Nowadays, this is performed mainly, if not exclusively, for the diagnosis of chromosomal syndromes with a typical and recognizable clinical phenotype (e.g. Down syndrome). The test is no longer indicated as a first choice in postnatal investigations of patients with mental or developmental delay, with or without multiple congenital anomalies (MCA). Today, the method of choice for these patients is the molecular karyotype (aCGH) – high resolution.
Typical indications for classic karyotype include:
- Suspicion for a known chromosomal syndrome
- Multiple congenital anomalies, with or without mental retardation
- Ambiguous genitalia
- Parents and relatives of children with a known chromosomal abnormality
It is possible that the karyotype may reveal a abnormality in the number of chromosomes, e.g. trisomy 21 – Down syndrome, abnormalities of the sex chromosomes X and Y abnormalities in all cells or in a proportion of cells (mosaicism).
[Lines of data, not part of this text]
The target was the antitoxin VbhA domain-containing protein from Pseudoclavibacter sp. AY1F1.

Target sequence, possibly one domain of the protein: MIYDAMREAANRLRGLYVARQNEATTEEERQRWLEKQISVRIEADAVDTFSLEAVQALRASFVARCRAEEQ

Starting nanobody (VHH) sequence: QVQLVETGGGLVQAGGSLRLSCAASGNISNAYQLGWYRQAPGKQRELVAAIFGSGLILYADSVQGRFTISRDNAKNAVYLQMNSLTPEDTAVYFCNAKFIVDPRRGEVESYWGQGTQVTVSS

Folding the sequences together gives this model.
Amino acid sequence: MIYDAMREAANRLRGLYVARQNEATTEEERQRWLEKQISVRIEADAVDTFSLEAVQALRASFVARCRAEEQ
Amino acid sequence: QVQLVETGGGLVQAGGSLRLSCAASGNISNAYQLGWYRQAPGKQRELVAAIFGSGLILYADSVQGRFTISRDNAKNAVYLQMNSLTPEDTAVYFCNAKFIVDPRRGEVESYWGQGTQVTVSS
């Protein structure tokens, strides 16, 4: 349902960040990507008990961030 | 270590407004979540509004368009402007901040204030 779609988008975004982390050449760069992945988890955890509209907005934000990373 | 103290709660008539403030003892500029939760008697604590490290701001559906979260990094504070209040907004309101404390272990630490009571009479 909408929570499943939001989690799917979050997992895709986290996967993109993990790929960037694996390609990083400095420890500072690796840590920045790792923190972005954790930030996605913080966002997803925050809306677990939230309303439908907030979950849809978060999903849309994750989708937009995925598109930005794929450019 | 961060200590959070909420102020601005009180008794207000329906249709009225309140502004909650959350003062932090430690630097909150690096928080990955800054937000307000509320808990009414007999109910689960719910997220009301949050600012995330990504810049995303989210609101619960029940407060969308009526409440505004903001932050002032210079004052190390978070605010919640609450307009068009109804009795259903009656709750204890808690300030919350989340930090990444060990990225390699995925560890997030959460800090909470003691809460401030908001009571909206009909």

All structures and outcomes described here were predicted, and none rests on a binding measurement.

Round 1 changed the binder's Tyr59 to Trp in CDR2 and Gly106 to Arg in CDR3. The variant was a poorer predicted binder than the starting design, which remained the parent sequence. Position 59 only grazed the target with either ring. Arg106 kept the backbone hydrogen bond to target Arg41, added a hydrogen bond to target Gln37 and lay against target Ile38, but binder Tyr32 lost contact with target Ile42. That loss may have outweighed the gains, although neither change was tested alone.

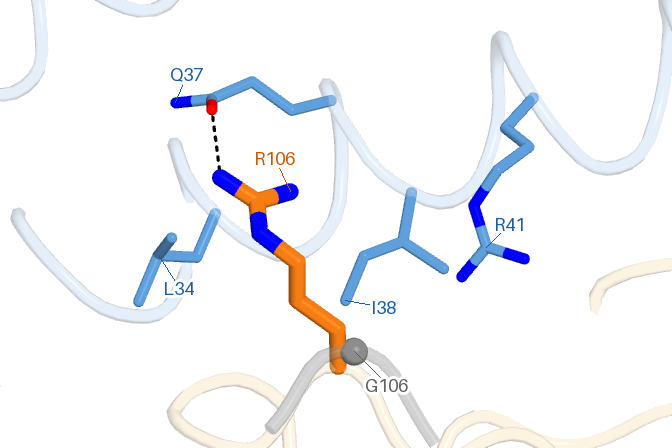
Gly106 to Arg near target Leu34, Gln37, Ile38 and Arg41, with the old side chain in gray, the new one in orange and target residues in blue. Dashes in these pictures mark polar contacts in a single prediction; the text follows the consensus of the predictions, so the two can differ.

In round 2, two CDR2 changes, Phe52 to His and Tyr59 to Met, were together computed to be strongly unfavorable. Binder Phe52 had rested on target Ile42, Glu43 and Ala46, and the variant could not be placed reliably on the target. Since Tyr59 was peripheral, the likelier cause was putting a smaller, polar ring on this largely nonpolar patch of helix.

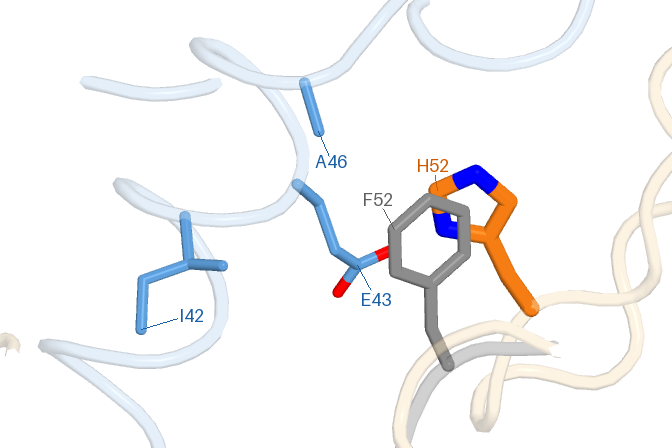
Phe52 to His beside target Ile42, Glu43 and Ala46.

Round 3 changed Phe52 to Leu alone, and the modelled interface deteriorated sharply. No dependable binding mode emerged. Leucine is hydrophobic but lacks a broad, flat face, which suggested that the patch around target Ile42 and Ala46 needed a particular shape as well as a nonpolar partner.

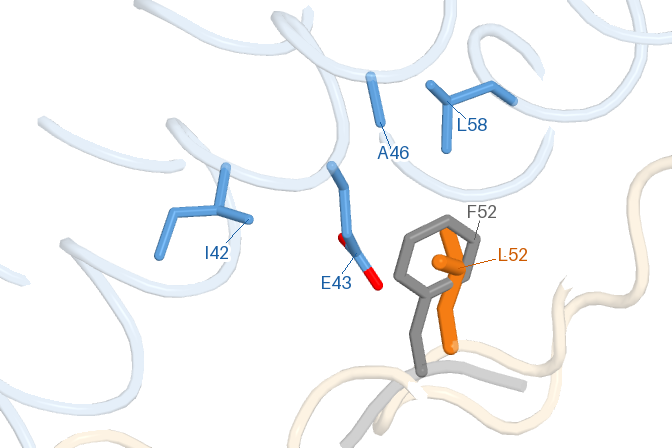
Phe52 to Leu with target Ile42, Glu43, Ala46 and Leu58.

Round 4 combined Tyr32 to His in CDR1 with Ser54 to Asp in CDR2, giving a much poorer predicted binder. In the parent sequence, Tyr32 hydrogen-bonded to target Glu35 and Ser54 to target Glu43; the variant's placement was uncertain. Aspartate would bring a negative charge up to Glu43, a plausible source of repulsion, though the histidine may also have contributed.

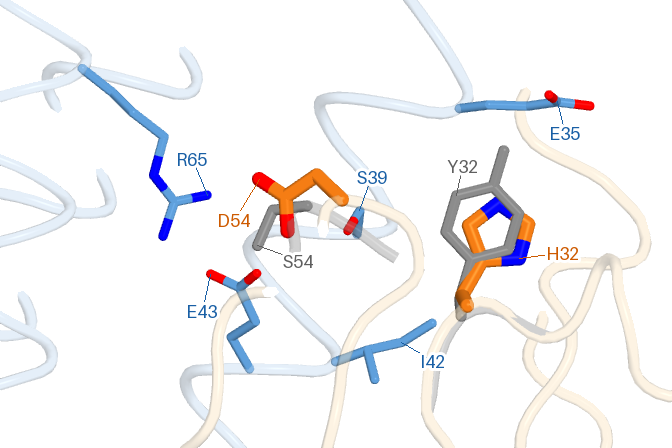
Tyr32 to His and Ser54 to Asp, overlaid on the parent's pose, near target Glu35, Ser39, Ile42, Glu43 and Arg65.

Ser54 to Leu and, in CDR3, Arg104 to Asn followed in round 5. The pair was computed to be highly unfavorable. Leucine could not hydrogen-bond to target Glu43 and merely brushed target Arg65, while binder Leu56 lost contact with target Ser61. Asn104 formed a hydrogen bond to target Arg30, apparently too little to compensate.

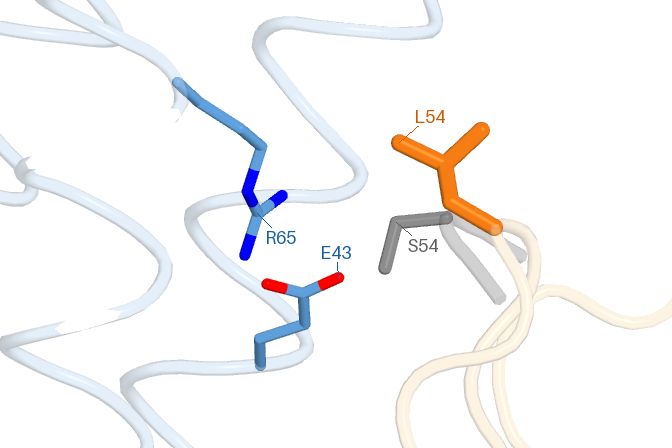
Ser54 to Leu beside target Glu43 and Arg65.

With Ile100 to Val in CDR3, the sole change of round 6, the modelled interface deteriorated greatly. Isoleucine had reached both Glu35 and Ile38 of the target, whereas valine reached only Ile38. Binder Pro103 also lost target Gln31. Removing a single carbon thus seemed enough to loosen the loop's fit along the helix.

It is also possible that it may detect an extensive structural abnormality involving large deletions or duplications of chromosomal regions, possibly derived from a healthy parent-carrier of a balanced translocation or an inversion.
We perform high resolution karyotype analysis (RTBG, 550-850 bands) from at least 20 metaphases. In cases where mosaicism is suspected, a minimum of 100 metaphases are analyzed.